- Date: 6 – 12 April
- Edition: 15th
- Surface: Clay
- Location: Campinas, Brazil

Champions

Singles
- Gustavo Heide

Doubles
- Nicolás Álvarez Varona / Mario Mansilla Díez
- ← 2025 · Campeonato Internacional de Tênis de Campinas · 2027 →

= 2026 Campeonato Internacional de Tênis de Campinas =

The 2026 Copa Internacional de Tênis was a professional tennis tournament played on clay courts. It was the 15th edition of the tournament which was part of the 2026 ATP Challenger Tour. It took place in Campinas, Brazil between 6 and 12 April 2026.

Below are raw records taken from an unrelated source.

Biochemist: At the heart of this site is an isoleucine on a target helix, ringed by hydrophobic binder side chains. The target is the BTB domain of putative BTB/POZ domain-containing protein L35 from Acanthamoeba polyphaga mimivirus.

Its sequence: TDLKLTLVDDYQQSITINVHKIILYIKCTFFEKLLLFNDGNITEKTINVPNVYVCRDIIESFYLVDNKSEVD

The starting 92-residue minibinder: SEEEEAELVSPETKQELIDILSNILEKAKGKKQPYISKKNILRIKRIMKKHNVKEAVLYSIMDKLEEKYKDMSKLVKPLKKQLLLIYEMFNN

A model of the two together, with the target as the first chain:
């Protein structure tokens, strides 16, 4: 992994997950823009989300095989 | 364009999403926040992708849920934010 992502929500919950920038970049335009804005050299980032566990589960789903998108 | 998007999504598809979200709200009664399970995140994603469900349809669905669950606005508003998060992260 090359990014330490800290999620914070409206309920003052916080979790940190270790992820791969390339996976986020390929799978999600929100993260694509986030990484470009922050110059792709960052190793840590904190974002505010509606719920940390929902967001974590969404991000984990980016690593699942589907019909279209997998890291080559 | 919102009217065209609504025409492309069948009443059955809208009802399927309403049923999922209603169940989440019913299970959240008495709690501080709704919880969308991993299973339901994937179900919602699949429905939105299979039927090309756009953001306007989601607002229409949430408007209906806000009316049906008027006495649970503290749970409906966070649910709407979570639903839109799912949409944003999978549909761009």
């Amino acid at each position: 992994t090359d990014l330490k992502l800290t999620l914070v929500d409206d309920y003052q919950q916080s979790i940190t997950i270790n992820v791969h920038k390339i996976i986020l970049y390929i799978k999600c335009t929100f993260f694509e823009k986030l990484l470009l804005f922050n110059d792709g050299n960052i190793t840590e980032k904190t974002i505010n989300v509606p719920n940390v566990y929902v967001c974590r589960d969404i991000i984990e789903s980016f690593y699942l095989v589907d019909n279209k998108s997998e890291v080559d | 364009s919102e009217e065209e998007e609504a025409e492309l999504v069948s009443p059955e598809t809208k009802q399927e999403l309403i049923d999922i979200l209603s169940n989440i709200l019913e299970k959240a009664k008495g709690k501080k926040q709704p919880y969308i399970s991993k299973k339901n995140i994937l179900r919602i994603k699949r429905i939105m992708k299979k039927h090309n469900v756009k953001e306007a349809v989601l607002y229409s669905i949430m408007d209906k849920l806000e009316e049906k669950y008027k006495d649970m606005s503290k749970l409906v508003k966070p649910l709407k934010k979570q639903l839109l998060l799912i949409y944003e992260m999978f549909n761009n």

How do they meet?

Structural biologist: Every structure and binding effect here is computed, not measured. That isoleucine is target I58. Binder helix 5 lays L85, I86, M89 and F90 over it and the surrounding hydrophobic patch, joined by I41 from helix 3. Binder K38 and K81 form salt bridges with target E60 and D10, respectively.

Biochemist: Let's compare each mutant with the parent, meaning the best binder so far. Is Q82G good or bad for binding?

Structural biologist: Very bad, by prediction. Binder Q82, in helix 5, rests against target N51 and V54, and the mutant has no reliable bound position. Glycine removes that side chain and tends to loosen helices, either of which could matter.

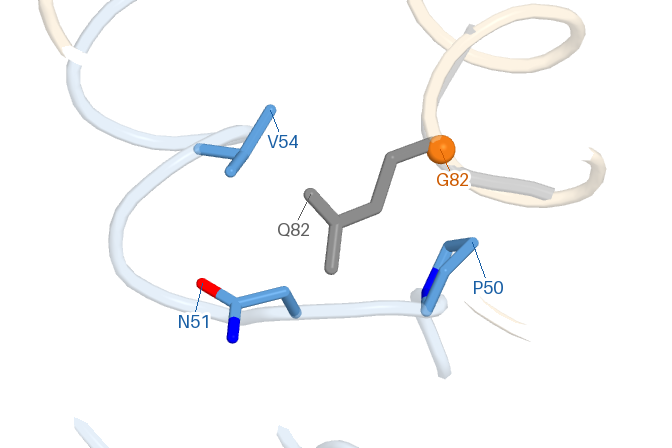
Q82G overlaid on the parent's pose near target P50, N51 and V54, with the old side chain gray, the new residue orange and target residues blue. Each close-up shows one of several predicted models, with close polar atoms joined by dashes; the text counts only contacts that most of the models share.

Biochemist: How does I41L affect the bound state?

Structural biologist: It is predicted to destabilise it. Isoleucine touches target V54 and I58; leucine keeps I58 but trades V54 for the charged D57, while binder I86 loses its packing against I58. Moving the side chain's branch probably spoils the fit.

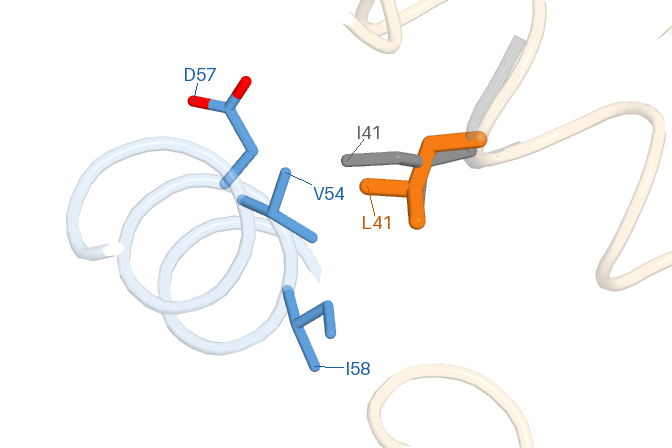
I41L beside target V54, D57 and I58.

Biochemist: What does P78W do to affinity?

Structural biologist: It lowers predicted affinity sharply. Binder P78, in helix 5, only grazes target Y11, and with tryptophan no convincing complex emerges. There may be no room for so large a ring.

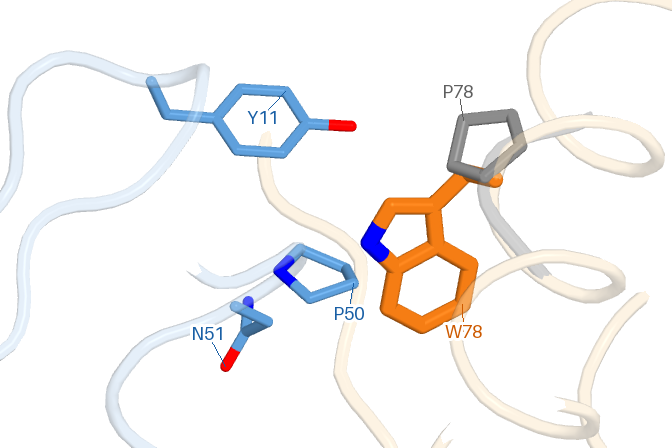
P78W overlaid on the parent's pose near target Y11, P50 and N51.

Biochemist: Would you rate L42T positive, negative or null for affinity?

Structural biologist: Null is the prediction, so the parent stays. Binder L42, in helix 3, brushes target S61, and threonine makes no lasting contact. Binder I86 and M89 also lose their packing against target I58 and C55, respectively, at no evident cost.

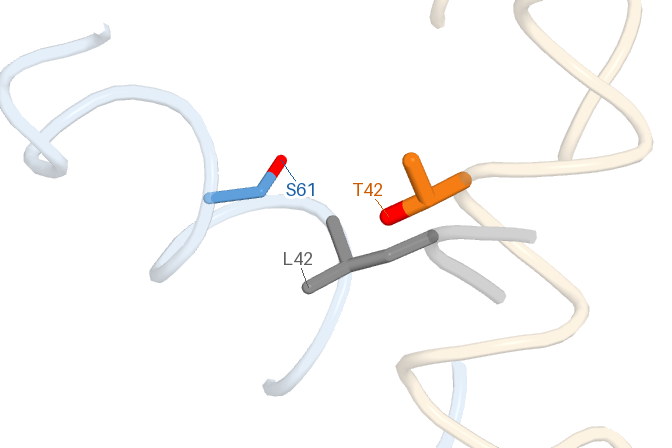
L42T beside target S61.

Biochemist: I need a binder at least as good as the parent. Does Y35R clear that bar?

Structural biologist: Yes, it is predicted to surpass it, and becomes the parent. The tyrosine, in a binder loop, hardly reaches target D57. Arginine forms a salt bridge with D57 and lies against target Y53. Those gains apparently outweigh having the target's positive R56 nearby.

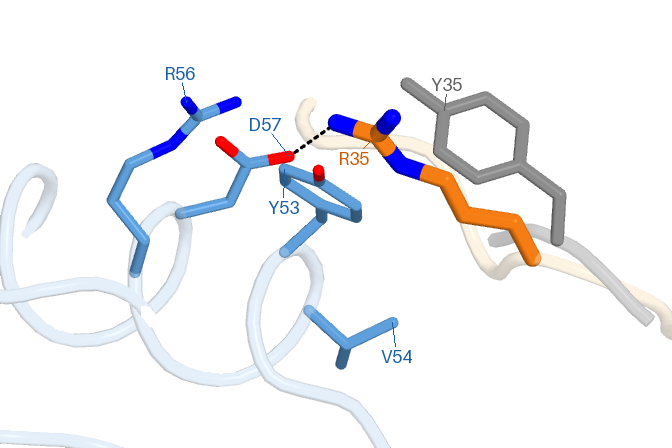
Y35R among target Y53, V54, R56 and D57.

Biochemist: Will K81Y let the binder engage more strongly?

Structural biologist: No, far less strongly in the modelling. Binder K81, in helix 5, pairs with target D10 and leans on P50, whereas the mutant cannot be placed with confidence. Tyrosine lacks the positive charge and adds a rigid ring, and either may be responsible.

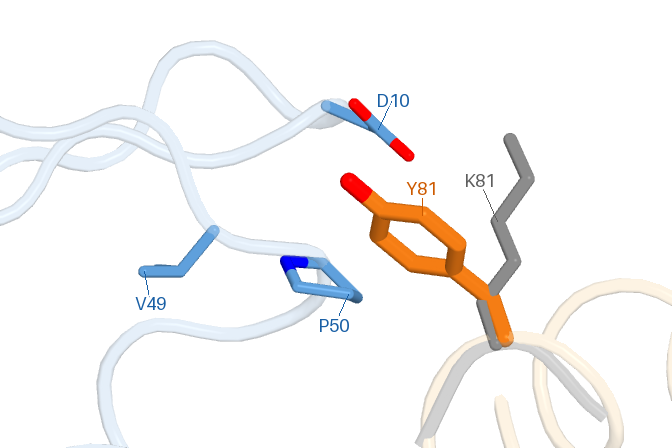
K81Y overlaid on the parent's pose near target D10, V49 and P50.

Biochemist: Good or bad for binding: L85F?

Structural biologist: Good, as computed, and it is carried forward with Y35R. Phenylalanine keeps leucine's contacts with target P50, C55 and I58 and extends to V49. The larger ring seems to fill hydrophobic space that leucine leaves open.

==Singles main-draw entrants==
===Seeds===

| Country | Player | Rank^{1} | Seed |
|---|---|---|---|
| PER | Gonzalo Bueno | 206 | 1 |
| ECU | Álvaro Guillén Meza | 211 | 2 |
| BRA | João Lucas Reis da Silva | 212 | 3 |
| ARG | Lautaro Midón | 217 | 4 |
| ARG | Facundo Díaz Acosta | 222 | 5 |
| BRA | Pedro Boscardin Dias | 240 | 6 |
| ARG | Guido Iván Justo | 270 | 7 |
| PER | Juan Pablo Varillas | 271 | 8 |

- ^{1} Rankings as of 30 March 2026.

===Other entrants===
The following players received wildcards into the singles main draw:
- BRA Victor Braga
- BRA Enzo Camargo Lima
- BRA Paulo André Saraiva dos Santos

The following players received entry into the singles main draw as alternates:
- SUI Johan Nikles
- ARG Lucio Ratti
- ARG Lorenzo Joaquín Rodríguez

The following players received entry from the qualifying draw:
- ARG Santiago de la Fuente
- BRA Bruno Fernandez
- PER Conner Huertas del Pino
- BRA José Pereira
- BRA Victor Hugo Remondy Pagotto
- ARG Franco Ribero

==Champions==
===Singles===

- BRA Gustavo Heide def. PER Gonzalo Bueno 6–2, 7–5.

===Doubles===

- ESP Nicolás Álvarez Varona / ESP Mario Mansilla Díez def. ARG Mariano Kestelboim / BRA Marcelo Zormann 3–6, 6–1, [10–8].